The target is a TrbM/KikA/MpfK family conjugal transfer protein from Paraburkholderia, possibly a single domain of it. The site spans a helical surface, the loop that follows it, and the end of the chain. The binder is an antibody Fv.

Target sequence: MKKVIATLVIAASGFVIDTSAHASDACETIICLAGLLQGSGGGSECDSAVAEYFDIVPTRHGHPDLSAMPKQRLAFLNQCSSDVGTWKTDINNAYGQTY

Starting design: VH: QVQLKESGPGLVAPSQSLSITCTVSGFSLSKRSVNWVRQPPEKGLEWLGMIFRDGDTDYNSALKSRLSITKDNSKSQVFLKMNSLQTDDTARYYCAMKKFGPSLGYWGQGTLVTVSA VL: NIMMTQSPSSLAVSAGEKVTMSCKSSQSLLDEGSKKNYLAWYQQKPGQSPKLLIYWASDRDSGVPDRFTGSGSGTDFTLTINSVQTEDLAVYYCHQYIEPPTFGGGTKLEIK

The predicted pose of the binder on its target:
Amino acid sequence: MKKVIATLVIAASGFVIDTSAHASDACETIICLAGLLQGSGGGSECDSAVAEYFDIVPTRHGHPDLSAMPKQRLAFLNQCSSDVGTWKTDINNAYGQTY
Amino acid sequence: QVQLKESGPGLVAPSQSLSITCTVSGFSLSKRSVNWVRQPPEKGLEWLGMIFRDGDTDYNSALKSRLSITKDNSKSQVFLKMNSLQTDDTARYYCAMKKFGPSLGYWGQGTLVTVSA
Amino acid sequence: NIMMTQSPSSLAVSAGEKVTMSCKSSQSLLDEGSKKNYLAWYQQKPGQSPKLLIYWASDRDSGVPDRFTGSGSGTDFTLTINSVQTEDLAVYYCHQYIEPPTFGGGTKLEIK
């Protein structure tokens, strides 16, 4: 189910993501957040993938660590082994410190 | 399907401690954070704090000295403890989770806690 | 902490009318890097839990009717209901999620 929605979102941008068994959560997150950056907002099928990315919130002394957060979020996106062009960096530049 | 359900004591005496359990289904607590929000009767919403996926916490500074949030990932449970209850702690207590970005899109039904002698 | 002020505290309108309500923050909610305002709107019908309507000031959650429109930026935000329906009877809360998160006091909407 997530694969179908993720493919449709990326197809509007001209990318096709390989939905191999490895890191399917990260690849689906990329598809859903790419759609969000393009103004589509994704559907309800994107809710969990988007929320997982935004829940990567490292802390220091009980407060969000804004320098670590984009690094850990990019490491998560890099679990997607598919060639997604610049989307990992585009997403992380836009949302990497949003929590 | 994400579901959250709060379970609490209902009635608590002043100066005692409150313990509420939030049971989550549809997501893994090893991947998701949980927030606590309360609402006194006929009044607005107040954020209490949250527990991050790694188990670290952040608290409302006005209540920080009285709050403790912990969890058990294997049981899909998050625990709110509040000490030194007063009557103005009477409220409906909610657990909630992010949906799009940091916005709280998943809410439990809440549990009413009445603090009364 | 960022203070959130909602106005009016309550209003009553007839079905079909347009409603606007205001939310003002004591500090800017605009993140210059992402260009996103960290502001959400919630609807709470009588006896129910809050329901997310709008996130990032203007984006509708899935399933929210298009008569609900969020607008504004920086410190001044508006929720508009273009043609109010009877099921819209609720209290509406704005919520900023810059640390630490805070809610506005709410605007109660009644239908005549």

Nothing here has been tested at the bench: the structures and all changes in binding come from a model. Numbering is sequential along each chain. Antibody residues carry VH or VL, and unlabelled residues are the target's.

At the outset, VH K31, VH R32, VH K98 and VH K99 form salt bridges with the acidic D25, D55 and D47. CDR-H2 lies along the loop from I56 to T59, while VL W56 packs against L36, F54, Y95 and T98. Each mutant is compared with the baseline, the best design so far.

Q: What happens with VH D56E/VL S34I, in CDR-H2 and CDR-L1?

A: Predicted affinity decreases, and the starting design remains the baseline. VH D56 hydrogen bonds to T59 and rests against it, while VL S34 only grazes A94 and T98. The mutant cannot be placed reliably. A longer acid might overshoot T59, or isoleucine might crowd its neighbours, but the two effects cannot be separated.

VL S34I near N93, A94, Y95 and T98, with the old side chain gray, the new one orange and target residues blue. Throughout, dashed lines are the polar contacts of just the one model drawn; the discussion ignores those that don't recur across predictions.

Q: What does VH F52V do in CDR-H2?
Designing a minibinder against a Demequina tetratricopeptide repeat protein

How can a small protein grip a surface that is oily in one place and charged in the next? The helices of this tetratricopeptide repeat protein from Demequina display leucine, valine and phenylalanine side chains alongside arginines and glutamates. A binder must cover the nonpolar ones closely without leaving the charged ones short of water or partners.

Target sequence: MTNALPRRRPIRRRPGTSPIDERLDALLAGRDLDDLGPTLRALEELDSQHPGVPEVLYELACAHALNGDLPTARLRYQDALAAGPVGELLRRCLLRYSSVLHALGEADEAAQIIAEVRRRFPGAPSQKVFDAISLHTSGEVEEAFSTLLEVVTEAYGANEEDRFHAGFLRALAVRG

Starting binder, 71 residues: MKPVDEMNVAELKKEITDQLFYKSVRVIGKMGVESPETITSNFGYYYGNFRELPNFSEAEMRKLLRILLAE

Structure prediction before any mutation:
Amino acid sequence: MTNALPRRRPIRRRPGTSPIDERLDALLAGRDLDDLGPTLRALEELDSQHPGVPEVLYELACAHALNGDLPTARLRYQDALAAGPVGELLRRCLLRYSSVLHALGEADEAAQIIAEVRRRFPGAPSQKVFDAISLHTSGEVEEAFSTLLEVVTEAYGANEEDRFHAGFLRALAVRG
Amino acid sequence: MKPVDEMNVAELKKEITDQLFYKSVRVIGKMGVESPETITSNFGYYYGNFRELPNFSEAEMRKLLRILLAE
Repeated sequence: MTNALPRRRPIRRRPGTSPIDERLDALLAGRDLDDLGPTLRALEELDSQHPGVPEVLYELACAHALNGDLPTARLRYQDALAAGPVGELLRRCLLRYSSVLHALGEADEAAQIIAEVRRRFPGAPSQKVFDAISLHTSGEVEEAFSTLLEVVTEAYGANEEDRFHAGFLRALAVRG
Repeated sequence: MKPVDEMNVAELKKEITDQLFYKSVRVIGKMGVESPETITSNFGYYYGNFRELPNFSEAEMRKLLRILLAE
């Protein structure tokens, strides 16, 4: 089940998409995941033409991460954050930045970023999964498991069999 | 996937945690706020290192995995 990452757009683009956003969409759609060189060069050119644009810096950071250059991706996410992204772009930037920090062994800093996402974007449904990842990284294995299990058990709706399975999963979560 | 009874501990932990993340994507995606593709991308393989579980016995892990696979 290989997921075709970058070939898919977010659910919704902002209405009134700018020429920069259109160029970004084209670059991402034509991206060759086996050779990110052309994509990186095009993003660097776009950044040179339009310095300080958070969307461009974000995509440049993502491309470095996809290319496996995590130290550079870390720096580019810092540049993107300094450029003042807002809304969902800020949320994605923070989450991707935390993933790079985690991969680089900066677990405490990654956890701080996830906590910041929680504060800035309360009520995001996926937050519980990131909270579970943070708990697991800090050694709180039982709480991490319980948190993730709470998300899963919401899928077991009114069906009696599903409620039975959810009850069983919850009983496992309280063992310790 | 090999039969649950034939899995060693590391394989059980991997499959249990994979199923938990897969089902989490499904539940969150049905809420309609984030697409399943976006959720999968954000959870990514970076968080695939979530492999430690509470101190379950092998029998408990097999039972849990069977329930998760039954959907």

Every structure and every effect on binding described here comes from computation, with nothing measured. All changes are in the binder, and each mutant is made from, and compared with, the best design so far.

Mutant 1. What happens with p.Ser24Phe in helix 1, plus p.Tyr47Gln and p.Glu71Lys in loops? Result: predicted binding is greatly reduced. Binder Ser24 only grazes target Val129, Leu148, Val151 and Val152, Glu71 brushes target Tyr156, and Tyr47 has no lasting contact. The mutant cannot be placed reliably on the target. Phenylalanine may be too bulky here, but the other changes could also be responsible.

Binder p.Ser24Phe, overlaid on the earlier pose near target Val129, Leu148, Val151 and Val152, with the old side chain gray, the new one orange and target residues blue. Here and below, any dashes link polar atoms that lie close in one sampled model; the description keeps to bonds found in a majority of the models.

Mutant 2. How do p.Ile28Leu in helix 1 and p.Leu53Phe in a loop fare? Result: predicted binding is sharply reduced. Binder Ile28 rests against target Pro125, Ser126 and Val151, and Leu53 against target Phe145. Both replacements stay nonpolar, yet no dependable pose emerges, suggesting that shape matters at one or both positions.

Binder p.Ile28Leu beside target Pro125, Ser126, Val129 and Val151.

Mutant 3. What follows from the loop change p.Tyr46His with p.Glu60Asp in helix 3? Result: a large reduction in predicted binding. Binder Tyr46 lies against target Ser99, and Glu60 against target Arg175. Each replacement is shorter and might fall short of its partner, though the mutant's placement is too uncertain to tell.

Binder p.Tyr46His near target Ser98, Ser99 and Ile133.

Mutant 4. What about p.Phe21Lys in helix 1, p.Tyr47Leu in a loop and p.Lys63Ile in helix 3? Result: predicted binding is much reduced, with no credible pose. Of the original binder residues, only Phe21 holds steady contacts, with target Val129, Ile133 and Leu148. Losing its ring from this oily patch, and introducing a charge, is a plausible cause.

# [Exercise]
Return every line of the material in which the word "gray" is found.

# [Task answer]
VL S34I near N93, A94, Y95 and T98, with the old side chain gray, the new one orange and target residues blue. Throughout, dashed lines are the polar contacts of just the one model drawn; the discussion ignores those that don't recur across predictions.
Binder p.Ser24Phe, overlaid on the earlier pose near target Val129, Leu148, Val151 and Val152, with the old side chain gray, the new one orange and target residues blue. Here and below, any dashes link polar atoms that lie close in one sampled model; the description keeps to bonds found in a majority of the models.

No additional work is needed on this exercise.